Something happened. It may have been long ago. It may have been a single event, or it may have been a sustained period of difficulty that slowly changed the way your nervous system understood the world. Whatever it was, it left a mark — not just in memory, but in the body.
This program begins gently, with the most important thing: making it safe enough to begin.
Trauma is not the event — it is what happens in the nervous system after the event
Van der Kolk: the body keeps the score — trauma lives in the body, not just the memory
The Window of Tolerance: the zone of regulated arousal in which healing becomes possible
Grounding is not a cliché — it is physiologically specific and is where recovery begins
Bessel van der Kolk, in decades of trauma research and clinical work, arrived at a conclusion that initially surprised psychiatry and now defines it: trauma does not primarily live in the thinking mind. It lives in the body. In the muscles that brace. The breath that shallows. The startle response that fires too easily. The feeling of being unsafe in places that are objectively safe.
Trauma — from the Greek for wound — is not the event itself, but the lasting imprint that event leaves on the nervous system. Two people can experience the same event and have completely different responses: what determines whether an experience becomes traumatic is less about the event's objective severity and more about the person's nervous system response, their resources at the time, and whether they received adequate support afterward.
Judith Herman, in her landmark book Trauma and Recovery, identified that trauma disrupts three fundamental human capacities: safety, trust, and connection. Recovery, she argued, must proceed in stages — and the first stage is always safety. You cannot process difficult memories until the nervous system has a stable base from which to work.
Daniel Siegel and Pat Ogden developed the concept of the Window of Tolerance — the zone of arousal in which you have enough activation to engage with difficult material, but not so much that you are flooded and overwhelmed.
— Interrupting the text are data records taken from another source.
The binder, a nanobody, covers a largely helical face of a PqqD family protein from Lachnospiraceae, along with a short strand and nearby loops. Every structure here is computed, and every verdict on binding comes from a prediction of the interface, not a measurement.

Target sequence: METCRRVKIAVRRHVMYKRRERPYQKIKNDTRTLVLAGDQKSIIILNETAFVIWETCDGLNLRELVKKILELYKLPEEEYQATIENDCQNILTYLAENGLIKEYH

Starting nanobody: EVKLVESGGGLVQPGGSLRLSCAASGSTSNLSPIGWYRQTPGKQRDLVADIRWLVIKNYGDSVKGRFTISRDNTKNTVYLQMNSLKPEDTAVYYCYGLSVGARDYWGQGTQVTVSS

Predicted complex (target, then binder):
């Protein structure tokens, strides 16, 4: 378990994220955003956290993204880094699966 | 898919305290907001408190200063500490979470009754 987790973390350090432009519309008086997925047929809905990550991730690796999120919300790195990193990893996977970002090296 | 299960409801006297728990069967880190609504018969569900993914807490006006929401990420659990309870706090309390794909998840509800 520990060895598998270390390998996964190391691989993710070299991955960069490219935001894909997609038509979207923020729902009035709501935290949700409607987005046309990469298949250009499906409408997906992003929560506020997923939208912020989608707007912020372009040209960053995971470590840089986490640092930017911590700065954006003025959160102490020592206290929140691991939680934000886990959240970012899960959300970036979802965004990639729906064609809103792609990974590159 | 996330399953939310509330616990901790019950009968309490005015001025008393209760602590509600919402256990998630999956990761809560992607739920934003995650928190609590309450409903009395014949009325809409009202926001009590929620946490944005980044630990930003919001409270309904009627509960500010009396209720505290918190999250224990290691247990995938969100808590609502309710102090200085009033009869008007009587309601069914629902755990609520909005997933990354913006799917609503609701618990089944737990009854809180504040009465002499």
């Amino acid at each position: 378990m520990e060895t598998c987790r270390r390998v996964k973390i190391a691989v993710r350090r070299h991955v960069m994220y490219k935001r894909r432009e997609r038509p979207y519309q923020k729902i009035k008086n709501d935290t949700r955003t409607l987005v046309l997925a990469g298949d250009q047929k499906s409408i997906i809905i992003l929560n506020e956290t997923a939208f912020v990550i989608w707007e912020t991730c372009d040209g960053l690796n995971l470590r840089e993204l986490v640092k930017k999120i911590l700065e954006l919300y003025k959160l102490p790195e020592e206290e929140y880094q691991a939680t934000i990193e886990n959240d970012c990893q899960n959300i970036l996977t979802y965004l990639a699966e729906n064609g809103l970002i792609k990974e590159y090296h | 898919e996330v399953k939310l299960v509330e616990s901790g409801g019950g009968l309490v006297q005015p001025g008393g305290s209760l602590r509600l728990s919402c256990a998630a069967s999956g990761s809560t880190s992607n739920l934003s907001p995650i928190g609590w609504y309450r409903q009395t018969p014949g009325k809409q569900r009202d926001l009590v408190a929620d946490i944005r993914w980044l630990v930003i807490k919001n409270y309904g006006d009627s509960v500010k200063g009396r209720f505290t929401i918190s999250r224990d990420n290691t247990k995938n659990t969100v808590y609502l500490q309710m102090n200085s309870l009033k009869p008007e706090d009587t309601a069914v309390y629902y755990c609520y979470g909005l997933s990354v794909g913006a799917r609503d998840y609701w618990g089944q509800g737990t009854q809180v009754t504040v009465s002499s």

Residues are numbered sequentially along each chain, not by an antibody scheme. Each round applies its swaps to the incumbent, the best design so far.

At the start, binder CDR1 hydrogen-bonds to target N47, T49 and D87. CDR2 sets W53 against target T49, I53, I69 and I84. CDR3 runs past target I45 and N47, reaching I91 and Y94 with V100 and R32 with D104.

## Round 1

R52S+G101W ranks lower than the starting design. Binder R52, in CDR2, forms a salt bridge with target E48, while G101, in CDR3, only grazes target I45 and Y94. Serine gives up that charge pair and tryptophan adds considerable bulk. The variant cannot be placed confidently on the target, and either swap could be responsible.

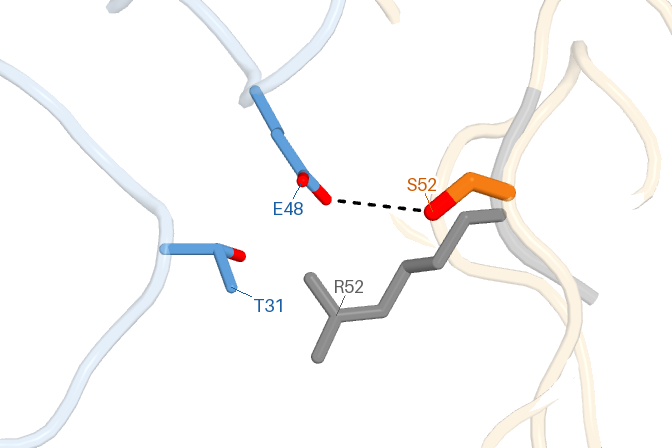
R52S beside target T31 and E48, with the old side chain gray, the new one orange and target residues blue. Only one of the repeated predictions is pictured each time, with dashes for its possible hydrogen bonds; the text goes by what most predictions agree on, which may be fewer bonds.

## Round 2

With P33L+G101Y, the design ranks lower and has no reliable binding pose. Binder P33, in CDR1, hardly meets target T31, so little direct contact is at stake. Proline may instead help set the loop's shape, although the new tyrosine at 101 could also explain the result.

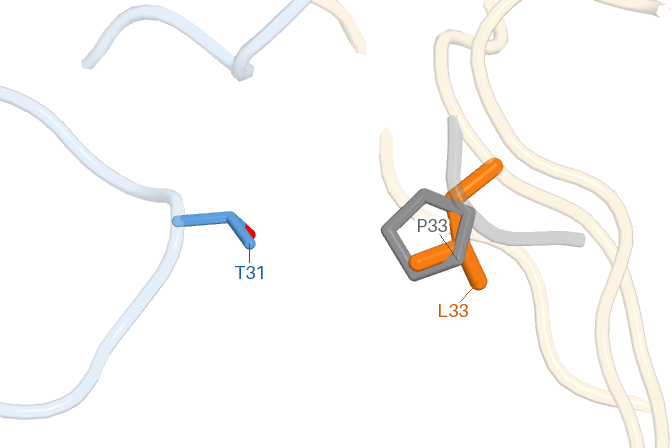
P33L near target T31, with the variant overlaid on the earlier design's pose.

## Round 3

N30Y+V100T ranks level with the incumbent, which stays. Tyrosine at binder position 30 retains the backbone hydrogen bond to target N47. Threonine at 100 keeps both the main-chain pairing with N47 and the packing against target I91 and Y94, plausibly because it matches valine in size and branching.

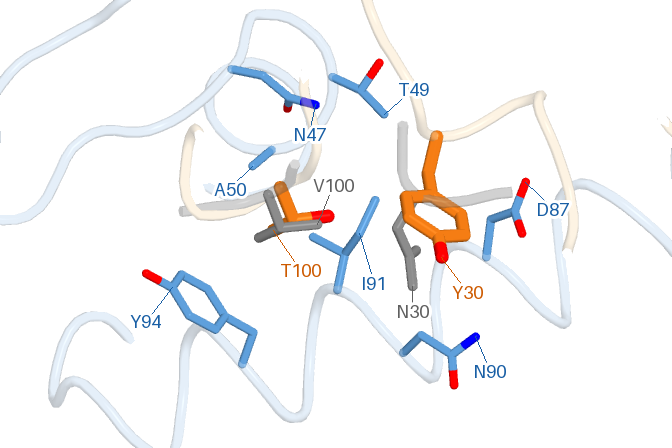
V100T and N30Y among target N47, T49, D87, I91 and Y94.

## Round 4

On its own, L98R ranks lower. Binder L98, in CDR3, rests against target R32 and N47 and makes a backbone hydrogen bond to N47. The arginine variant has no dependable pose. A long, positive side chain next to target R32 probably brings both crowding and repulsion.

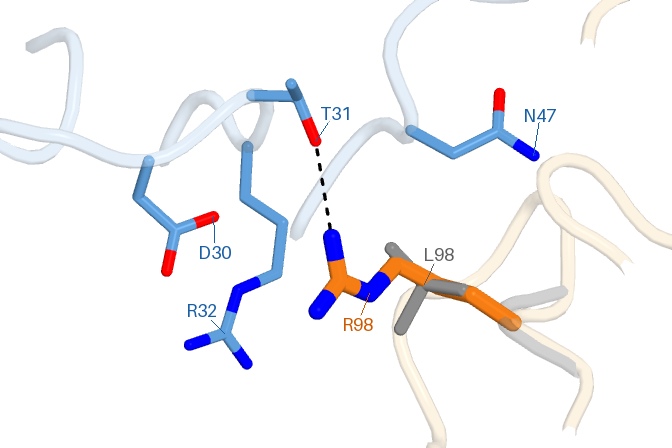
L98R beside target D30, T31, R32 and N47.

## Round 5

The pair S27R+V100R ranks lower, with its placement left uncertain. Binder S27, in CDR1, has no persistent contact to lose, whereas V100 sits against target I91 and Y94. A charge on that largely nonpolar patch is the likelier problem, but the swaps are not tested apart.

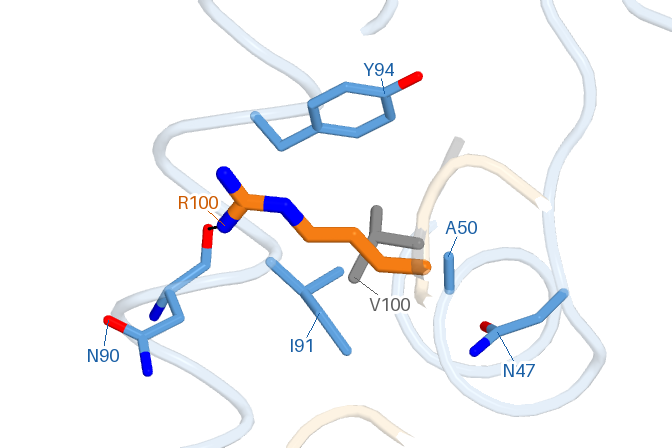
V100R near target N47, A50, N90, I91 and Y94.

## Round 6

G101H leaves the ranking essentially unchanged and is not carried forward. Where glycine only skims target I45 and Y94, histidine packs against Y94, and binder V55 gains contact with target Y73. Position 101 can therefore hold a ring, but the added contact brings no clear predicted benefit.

Recovery work must stay within this window. If you are outside it — either hyperaroused (flooded, panicking) or hypoaroused (shut down, numb) — the nervous system cannot process. It can only survive.
Grounding is how we return to the window. And it begins exactly where you are.
Find a comfortable position · Read slowly
The Anchor Practice:
Wherever you are sitting, press your feet firmly into the floor. Feel the solidity of the ground beneath you. This is real. This is now.
Press your palms onto your thighs. Feel the warmth and weight of your own hands.
Look around you and name, slowly: five things you can see. Four things you can hear. Three things you can feel against your skin. Two things you can smell. One thing you can taste.
This is not a checklist exercise. It is neurological — you are deliberately activating the sensory present to signal to your nervous system: we are here, not there. We are now, not then.
Take three slow breaths. Feel the ground. You are here.
Recovery does not begin with processing the most difficult thing. It begins with this: your feet on the floor, your breath in your body, the present moment as your anchor. That is enough for today.
Tomorrow: understanding the nervous system that was shaped by what happened to you.
Tonight's Reflection
“What brought you to this module? What are you hoping to feel differently?”